TASK OBJECTIVE: Among the entries that follow, the required portion opens with the line containing "Serine in place of Asp101 and" and closes with the line containing "## 6. Binder positions 50 and 100". Give that portion again exactly, and nothing else.

(INPUT)

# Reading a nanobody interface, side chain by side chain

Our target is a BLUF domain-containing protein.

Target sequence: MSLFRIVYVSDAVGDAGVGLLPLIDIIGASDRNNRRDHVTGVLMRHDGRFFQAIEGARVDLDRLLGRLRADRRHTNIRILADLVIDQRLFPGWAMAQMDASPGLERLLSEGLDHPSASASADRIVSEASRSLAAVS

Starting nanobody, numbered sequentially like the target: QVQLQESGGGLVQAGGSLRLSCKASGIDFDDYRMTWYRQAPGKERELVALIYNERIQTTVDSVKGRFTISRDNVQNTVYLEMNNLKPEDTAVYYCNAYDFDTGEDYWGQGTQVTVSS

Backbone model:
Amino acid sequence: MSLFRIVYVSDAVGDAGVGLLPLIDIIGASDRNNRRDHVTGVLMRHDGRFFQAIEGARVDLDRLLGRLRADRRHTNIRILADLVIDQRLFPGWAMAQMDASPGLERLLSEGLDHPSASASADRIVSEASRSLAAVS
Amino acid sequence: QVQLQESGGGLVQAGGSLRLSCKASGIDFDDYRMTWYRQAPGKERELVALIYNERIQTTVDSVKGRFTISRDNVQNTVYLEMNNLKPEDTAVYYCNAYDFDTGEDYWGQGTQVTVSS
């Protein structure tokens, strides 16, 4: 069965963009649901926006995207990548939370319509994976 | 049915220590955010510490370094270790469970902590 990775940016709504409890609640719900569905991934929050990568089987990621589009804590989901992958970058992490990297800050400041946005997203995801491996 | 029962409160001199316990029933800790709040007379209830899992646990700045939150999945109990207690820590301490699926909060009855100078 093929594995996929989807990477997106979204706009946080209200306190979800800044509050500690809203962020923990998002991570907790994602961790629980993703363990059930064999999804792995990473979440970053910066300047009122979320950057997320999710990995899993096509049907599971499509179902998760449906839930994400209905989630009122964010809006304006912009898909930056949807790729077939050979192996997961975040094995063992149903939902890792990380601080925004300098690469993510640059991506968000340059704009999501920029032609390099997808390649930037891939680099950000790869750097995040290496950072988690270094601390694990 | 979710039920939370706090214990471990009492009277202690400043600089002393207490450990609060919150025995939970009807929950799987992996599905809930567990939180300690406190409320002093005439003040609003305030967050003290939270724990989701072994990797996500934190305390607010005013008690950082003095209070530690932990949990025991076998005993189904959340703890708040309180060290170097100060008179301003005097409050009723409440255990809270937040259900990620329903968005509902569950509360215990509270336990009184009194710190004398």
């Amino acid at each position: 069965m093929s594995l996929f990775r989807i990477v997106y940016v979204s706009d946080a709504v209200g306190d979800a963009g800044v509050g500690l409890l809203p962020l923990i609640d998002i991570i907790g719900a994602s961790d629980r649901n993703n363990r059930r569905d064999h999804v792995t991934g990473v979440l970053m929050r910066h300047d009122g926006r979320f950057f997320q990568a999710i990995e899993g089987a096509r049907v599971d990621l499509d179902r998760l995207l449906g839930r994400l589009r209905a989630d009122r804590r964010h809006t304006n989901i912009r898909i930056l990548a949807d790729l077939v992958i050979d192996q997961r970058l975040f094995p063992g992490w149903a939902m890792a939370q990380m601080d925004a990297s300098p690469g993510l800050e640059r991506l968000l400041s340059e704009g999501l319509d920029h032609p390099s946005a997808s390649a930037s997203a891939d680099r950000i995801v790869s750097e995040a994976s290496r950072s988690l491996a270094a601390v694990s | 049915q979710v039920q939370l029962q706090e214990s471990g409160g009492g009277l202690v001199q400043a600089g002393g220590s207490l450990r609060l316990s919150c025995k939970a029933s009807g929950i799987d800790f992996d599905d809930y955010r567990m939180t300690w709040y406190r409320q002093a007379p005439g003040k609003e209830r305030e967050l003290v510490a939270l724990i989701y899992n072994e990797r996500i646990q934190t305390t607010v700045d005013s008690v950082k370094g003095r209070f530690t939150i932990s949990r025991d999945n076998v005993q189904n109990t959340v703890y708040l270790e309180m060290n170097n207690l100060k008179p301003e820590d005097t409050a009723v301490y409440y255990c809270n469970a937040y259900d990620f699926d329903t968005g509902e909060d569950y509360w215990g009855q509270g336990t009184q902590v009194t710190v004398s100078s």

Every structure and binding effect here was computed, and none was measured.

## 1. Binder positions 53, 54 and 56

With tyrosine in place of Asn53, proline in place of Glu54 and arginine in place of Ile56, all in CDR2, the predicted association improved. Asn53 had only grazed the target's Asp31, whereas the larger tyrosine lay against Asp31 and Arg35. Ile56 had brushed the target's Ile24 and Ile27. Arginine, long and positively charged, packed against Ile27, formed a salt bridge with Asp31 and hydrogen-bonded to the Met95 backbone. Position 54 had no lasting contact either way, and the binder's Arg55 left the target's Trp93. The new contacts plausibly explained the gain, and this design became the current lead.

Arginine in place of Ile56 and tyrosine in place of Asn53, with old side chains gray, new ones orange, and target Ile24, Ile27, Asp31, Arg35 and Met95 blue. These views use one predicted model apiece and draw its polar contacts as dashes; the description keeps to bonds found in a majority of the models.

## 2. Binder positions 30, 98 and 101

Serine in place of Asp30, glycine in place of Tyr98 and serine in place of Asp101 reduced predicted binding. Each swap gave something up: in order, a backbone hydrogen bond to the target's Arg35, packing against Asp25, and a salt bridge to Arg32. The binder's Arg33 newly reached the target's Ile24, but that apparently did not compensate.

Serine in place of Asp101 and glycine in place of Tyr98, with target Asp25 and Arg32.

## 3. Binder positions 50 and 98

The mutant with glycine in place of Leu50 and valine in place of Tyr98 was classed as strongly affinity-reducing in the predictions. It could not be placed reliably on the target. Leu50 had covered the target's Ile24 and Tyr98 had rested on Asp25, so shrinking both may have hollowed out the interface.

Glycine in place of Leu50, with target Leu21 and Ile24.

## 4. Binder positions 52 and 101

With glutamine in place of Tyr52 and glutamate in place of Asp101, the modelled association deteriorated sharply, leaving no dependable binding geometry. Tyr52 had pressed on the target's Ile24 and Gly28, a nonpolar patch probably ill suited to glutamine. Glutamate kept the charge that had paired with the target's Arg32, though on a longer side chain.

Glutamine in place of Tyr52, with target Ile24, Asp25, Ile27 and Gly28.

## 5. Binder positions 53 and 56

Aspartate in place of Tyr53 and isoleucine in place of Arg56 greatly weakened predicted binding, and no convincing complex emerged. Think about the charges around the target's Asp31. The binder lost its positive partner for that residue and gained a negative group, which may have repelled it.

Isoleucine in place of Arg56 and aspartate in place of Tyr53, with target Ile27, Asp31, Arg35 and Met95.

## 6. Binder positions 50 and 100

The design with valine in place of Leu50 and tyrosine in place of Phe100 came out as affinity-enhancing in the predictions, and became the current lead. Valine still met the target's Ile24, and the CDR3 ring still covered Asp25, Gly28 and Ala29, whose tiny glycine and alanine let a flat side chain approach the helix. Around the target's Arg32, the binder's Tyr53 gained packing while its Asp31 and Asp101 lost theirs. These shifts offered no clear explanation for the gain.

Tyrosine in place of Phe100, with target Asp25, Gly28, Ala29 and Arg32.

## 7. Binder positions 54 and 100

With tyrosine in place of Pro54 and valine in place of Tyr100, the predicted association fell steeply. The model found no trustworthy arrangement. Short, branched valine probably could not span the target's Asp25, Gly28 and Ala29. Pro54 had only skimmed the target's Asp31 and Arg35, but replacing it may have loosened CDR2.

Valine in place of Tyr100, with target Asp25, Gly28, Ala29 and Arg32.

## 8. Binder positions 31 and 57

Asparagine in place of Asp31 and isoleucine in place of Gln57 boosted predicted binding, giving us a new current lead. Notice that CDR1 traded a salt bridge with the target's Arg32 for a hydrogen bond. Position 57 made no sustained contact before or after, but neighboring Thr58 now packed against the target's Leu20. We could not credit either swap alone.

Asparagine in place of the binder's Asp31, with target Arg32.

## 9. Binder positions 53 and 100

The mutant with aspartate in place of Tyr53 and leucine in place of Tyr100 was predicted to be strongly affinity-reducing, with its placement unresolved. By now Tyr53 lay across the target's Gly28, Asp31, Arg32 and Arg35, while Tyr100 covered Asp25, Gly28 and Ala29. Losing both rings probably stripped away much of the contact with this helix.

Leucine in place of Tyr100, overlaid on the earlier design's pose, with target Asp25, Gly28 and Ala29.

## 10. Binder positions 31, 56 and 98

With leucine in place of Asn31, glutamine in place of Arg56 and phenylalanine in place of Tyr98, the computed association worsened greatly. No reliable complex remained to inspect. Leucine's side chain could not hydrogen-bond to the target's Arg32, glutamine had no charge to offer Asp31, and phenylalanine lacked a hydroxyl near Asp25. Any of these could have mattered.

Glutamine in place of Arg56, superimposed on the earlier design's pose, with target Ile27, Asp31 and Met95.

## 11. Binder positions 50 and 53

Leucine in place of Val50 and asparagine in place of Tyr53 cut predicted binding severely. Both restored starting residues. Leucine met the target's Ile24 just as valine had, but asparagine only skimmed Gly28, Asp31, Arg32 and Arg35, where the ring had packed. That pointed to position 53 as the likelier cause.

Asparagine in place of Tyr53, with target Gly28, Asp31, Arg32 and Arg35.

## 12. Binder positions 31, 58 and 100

(End INPUT)

TASK OUTPUT:
Serine in place of Asp101 and glycine in place of Tyr98, with target Asp25 and Arg32.

## 3. Binder positions 50 and 98

The mutant with glycine in place of Leu50 and valine in place of Tyr98 was classed as strongly affinity-reducing in the predictions. It could not be placed reliably on the target. Leu50 had covered the target's Ile24 and Tyr98 had rested on Asp25, so shrinking both may have hollowed out the interface.

Glycine in place of Leu50, with target Leu21 and Ile24.

## 4. Binder positions 52 and 101

With glutamine in place of Tyr52 and glutamate in place of Asp101, the modelled association deteriorated sharply, leaving no dependable binding geometry. Tyr52 had pressed on the target's Ile24 and Gly28, a nonpolar patch probably ill suited to glutamine. Glutamate kept the charge that had paired with the target's Arg32, though on a longer side chain.

Glutamine in place of Tyr52, with target Ile24, Asp25, Ile27 and Gly28.

## 5. Binder positions 53 and 56

Aspartate in place of Tyr53 and isoleucine in place of Arg56 greatly weakened predicted binding, and no convincing complex emerged. Think about the charges around the target's Asp31. The binder lost its positive partner for that residue and gained a negative group, which may have repelled it.

Isoleucine in place of Arg56 and aspartate in place of Tyr53, with target Ile27, Asp31, Arg35 and Met95.

## 6. Binder positions 50 and 100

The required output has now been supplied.